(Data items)
════

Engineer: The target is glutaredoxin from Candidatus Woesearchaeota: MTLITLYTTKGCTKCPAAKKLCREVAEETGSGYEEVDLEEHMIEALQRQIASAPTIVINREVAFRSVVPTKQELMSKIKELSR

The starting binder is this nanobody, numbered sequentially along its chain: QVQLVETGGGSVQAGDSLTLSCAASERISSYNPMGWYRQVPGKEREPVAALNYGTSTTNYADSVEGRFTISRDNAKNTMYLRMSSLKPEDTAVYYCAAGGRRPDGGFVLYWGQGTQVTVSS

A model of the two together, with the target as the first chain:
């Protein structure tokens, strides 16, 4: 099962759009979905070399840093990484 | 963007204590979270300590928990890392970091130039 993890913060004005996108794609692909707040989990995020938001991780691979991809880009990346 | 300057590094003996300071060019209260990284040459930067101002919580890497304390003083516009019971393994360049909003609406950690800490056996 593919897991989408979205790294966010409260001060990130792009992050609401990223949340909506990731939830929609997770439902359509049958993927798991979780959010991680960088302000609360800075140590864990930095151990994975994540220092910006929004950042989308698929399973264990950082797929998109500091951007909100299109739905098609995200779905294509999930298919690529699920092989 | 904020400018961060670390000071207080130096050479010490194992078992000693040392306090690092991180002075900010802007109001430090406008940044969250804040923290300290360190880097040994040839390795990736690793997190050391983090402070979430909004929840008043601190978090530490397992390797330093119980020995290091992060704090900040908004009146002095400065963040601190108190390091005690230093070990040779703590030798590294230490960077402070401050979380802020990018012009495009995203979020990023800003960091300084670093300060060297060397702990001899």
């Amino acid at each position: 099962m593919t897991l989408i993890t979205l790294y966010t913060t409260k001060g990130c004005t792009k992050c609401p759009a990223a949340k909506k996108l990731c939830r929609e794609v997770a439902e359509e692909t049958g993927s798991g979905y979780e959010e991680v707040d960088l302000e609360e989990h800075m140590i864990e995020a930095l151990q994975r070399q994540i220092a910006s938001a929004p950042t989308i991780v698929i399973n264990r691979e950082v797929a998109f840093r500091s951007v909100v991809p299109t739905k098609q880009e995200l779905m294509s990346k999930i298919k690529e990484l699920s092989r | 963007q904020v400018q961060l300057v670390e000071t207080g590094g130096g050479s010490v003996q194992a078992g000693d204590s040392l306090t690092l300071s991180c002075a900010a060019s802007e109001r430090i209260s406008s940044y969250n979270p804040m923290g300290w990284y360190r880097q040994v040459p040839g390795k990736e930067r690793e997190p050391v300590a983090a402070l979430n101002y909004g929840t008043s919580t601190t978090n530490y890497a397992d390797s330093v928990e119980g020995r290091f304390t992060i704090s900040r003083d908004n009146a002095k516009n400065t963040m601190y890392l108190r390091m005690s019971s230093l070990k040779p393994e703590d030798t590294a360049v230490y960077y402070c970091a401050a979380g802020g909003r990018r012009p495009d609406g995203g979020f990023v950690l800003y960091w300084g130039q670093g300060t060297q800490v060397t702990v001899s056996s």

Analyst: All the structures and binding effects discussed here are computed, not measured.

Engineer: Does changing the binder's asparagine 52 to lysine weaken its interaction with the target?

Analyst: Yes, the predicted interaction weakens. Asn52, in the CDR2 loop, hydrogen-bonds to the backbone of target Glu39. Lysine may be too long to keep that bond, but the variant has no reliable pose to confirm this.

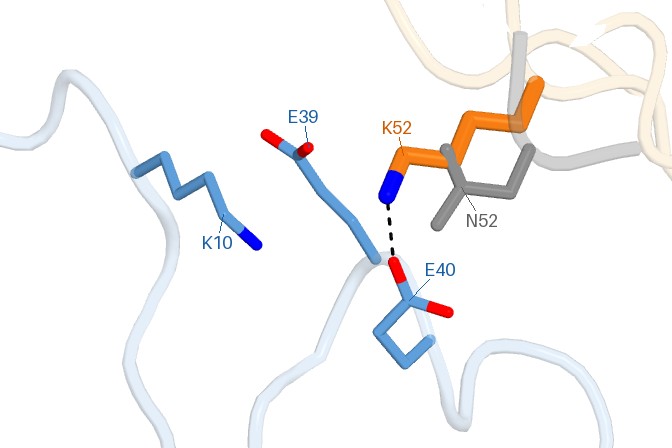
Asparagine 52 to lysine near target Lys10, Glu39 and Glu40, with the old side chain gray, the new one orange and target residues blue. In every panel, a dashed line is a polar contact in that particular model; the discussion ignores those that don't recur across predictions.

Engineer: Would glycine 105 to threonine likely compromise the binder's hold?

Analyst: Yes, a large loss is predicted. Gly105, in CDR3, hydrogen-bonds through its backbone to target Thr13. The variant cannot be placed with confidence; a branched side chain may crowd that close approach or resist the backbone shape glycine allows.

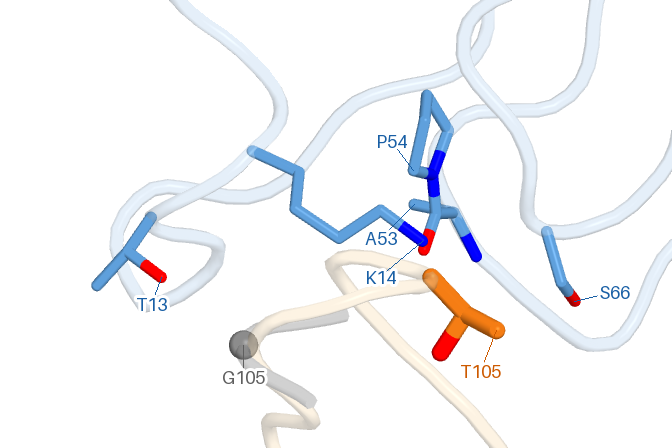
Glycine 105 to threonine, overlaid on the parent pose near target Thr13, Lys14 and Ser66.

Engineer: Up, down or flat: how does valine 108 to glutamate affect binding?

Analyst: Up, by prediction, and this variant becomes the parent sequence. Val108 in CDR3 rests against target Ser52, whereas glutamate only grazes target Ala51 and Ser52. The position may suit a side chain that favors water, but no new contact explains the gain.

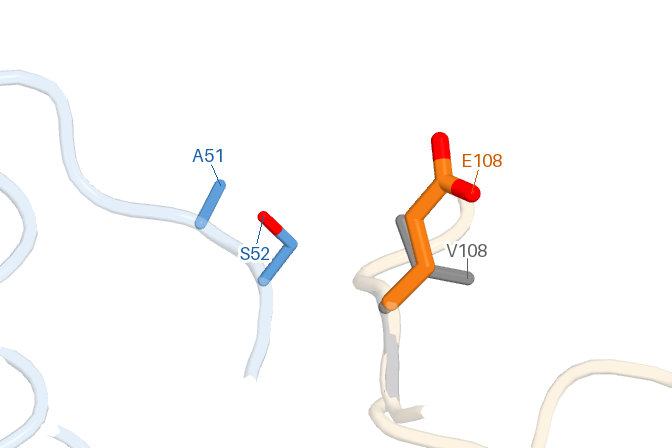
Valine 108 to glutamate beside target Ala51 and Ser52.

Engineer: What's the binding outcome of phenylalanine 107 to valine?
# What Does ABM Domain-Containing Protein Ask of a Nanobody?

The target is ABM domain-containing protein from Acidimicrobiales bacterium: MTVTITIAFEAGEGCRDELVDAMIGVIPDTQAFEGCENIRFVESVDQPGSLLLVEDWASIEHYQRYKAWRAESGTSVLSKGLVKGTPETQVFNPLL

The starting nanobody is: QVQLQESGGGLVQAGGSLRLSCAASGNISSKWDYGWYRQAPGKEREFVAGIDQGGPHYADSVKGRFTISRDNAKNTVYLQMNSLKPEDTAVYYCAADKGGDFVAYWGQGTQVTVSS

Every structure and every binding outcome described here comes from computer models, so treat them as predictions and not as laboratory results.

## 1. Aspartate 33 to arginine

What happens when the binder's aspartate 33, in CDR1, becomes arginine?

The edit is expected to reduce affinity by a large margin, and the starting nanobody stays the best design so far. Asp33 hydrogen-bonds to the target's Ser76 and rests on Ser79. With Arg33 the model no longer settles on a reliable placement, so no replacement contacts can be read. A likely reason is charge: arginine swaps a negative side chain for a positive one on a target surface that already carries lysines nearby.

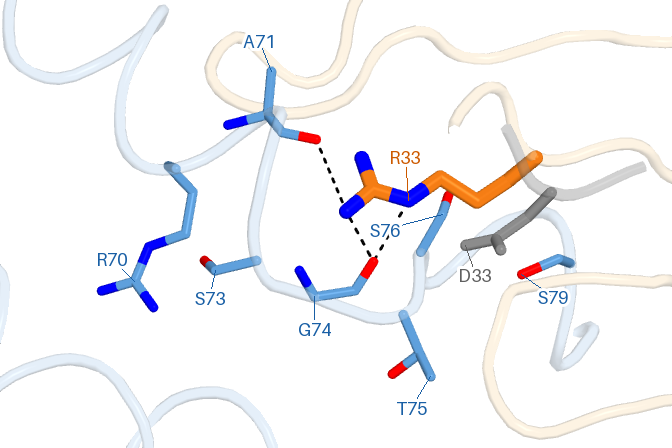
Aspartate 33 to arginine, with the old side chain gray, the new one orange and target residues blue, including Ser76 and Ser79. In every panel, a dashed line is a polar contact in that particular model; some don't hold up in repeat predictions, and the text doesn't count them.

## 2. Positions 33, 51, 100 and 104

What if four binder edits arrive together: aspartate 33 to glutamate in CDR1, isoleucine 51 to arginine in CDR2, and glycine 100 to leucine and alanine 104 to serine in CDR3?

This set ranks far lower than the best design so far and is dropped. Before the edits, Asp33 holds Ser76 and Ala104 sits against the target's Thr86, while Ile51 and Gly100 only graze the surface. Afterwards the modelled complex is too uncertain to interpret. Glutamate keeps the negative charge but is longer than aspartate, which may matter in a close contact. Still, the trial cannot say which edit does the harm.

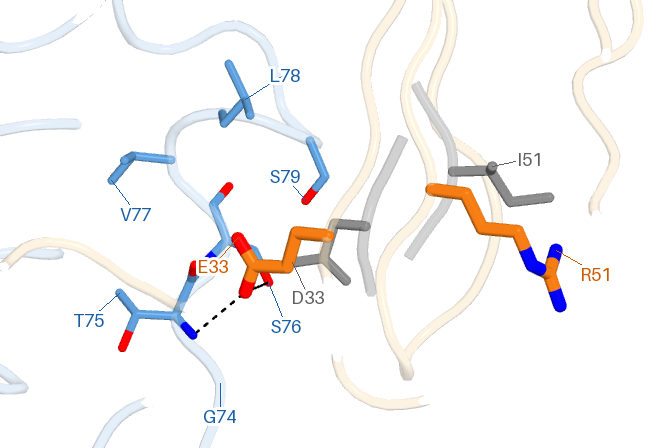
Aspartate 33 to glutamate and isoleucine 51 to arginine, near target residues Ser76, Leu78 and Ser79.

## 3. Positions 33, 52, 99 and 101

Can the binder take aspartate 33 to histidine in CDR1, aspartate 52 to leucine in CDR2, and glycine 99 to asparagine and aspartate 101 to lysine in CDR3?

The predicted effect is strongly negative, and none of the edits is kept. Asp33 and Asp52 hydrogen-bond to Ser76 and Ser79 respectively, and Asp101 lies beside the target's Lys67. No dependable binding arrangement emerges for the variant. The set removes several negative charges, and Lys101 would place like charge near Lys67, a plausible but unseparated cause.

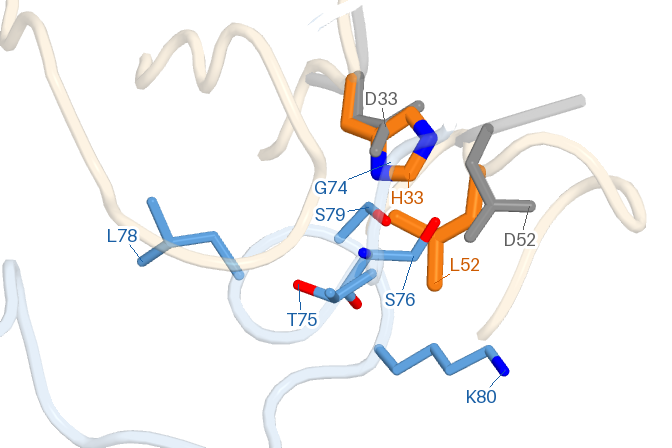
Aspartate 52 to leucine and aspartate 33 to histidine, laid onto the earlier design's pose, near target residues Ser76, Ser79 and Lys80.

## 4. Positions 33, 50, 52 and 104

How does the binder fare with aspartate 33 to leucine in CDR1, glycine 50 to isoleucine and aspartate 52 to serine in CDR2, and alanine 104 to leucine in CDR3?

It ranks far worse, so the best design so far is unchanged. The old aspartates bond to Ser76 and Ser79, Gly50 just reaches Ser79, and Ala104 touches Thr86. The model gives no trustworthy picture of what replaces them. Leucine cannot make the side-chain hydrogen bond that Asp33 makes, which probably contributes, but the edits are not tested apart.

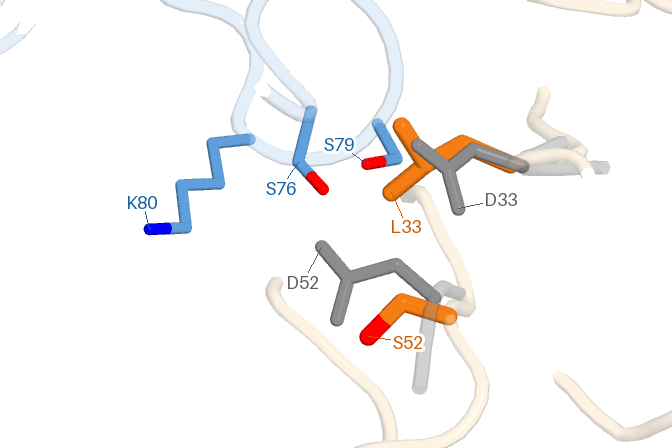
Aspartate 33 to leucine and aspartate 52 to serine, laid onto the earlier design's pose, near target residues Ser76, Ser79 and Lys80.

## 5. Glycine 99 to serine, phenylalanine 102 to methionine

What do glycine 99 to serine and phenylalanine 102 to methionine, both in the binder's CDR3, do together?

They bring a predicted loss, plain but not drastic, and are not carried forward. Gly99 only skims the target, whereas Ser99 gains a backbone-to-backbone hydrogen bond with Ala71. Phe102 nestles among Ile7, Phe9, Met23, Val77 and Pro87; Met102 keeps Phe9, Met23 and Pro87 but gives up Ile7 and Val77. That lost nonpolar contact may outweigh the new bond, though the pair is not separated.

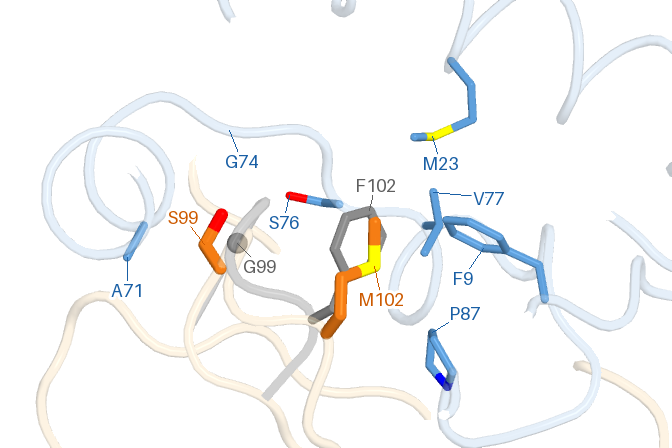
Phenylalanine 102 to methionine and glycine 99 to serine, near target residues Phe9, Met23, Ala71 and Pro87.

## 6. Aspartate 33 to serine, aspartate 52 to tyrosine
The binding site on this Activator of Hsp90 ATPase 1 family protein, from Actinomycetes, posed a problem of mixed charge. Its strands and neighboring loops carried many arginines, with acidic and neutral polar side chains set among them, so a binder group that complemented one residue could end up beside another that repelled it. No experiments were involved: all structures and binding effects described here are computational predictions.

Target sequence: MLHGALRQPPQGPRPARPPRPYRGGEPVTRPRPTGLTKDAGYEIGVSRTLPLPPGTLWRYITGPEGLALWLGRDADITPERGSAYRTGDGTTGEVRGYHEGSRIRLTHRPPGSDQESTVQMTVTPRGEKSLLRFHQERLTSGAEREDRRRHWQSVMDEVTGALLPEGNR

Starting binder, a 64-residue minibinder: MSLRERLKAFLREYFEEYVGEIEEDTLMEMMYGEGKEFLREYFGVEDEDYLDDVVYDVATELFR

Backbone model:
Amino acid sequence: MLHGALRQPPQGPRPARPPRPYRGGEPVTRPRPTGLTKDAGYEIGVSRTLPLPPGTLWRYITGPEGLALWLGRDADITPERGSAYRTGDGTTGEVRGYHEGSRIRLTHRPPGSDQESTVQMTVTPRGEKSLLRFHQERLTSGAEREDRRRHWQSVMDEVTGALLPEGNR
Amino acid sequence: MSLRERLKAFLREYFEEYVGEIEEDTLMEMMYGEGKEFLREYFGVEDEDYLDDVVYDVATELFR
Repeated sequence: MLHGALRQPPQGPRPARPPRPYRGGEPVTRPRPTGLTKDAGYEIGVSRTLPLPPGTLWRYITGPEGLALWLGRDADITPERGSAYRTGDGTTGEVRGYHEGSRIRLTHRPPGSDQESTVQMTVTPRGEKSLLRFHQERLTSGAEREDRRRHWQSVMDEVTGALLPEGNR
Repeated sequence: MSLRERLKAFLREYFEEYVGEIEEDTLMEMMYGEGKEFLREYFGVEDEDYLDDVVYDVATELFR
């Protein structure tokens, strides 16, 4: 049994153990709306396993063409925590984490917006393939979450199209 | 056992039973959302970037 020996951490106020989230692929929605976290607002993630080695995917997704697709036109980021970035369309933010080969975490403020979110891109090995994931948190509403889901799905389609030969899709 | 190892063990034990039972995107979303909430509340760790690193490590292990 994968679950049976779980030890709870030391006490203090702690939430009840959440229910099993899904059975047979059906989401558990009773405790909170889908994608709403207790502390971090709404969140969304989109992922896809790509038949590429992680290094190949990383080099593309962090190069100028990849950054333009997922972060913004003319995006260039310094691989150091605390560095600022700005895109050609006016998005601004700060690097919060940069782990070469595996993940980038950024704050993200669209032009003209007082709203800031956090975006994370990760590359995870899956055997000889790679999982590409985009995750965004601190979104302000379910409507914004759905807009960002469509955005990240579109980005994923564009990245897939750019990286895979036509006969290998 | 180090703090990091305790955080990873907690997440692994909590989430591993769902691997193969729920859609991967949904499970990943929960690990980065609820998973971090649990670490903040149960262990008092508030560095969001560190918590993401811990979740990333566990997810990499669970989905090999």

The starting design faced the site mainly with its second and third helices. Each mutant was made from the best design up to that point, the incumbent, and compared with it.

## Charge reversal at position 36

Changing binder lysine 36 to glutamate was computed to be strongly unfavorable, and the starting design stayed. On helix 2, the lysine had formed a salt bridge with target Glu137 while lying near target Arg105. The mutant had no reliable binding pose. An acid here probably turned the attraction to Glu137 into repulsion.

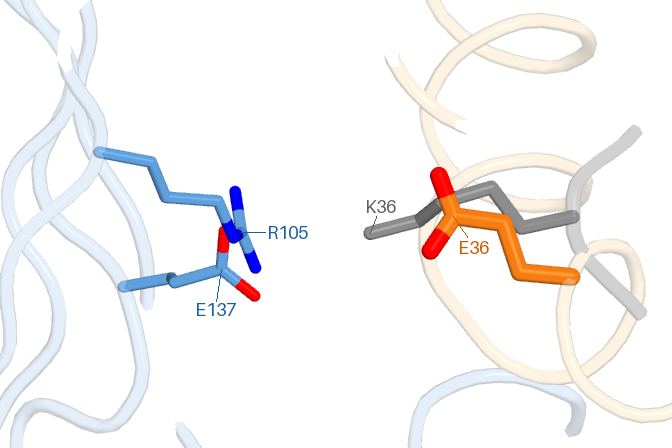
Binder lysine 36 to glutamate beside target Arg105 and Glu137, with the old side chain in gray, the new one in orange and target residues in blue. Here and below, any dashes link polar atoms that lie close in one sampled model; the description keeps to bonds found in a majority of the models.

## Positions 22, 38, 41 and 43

════

__How to complete this task__
In the entries above, restate word for word the lines between the one holding "## 4. Positions 33, 50, 52 and 104" and the one holding "It ranks far", inclusive, and nothing besides.

__Exercise answer__
## 4. Positions 33, 50, 52 and 104

How does the binder fare with aspartate 33 to leucine in CDR1, glycine 50 to isoleucine and aspartate 52 to serine in CDR2, and alanine 104 to leucine in CDR3?

It ranks far worse, so the best design so far is unchanged. The old aspartates bond to Ser76 and Ser79, Gly50 just reaches Ser79, and Ala104 touches Thr86. The model gives no trustworthy picture of what replaces them. Leucine cannot make the side-chain hydrogen bond that Asp33 makes, which probably contributes, but the edits are not tested apart.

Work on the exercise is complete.